When you find the word "minibinder" in a line of the entries, please copy the whole line.

**Extracted data**
# # #
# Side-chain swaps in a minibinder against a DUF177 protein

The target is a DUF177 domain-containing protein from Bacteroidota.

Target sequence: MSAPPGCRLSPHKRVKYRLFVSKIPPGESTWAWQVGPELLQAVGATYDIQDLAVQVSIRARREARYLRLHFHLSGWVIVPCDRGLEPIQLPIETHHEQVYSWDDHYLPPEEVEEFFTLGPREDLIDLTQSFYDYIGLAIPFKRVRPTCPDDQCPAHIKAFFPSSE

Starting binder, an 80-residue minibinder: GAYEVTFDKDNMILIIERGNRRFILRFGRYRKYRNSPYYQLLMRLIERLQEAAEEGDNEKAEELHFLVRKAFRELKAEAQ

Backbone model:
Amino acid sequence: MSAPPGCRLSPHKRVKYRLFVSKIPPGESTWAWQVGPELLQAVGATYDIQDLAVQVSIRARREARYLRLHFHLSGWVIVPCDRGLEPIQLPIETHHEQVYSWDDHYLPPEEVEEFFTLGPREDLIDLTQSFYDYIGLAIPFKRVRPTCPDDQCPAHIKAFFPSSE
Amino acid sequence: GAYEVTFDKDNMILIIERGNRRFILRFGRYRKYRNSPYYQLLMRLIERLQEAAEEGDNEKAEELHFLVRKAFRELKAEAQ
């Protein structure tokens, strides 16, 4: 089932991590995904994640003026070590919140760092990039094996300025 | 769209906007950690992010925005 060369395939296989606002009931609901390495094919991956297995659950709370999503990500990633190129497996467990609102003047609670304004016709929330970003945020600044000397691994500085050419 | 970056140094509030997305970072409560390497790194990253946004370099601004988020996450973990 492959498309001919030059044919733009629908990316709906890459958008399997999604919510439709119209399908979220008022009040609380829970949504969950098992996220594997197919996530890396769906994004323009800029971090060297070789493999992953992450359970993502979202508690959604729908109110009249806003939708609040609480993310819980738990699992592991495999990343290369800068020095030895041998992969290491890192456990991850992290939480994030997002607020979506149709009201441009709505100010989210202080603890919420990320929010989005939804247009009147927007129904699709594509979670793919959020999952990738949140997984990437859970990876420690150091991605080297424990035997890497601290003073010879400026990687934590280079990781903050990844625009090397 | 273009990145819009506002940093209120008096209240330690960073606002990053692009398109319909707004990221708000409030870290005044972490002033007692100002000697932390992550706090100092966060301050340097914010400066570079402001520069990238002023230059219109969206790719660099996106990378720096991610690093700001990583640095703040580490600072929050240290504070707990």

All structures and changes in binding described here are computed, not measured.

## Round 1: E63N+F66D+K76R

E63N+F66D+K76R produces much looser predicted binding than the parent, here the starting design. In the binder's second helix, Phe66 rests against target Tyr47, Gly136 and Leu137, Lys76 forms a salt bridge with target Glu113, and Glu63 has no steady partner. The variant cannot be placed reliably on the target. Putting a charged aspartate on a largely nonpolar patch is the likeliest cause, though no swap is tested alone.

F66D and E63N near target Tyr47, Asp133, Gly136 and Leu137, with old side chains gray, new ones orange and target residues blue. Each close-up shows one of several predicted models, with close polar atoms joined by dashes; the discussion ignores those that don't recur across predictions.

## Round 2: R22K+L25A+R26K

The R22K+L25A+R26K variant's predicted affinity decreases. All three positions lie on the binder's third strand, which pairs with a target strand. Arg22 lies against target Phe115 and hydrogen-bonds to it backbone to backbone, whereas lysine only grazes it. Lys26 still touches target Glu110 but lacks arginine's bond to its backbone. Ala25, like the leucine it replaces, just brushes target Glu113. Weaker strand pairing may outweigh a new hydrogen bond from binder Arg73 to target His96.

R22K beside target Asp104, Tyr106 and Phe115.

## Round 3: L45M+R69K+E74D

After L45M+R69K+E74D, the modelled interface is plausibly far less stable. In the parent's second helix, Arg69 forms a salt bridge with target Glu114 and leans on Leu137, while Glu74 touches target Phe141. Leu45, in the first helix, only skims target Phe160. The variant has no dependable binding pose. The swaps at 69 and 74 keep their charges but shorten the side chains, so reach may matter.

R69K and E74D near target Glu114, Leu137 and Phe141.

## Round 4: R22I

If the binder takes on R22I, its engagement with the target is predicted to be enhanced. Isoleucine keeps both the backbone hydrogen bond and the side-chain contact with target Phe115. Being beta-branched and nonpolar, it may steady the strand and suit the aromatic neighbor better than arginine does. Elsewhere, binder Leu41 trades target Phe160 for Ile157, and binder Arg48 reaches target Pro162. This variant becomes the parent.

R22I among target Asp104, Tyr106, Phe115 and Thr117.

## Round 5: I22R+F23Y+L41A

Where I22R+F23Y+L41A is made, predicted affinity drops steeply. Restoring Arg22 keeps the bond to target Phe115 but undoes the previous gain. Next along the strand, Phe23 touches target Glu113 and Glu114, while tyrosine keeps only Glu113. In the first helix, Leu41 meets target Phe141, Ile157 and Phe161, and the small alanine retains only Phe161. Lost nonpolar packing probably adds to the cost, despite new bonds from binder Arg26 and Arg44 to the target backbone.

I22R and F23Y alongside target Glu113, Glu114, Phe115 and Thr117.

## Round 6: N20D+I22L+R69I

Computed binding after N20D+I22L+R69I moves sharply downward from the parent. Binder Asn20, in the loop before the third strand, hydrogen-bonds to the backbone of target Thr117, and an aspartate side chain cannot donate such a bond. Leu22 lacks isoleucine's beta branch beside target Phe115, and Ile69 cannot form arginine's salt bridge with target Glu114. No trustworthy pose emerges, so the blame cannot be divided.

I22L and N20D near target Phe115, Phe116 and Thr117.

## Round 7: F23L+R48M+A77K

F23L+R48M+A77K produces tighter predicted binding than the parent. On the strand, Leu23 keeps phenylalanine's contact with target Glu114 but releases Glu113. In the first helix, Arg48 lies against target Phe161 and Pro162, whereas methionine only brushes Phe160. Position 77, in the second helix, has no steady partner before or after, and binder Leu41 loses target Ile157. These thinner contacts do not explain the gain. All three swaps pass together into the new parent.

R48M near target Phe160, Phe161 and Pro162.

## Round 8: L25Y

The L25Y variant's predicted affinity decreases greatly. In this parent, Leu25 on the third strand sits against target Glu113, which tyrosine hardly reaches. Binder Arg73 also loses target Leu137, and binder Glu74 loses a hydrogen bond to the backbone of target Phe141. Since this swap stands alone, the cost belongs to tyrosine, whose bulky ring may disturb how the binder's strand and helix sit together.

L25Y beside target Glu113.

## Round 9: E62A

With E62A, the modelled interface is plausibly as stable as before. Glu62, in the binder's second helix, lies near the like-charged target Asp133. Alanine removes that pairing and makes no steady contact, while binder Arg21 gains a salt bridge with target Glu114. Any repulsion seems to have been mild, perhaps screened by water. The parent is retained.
# # #
**Result of the exercise**
# Side-chain swaps in a minibinder against a DUF177 protein
Starting binder, an 80-residue minibinder: GAYEVTFDKDNMILIIERGNRRFILRFGRYRKYRNSPYYQLLMRLIERLQEAAEEGDNEKAEELHFLVRKAFRELKAEAQ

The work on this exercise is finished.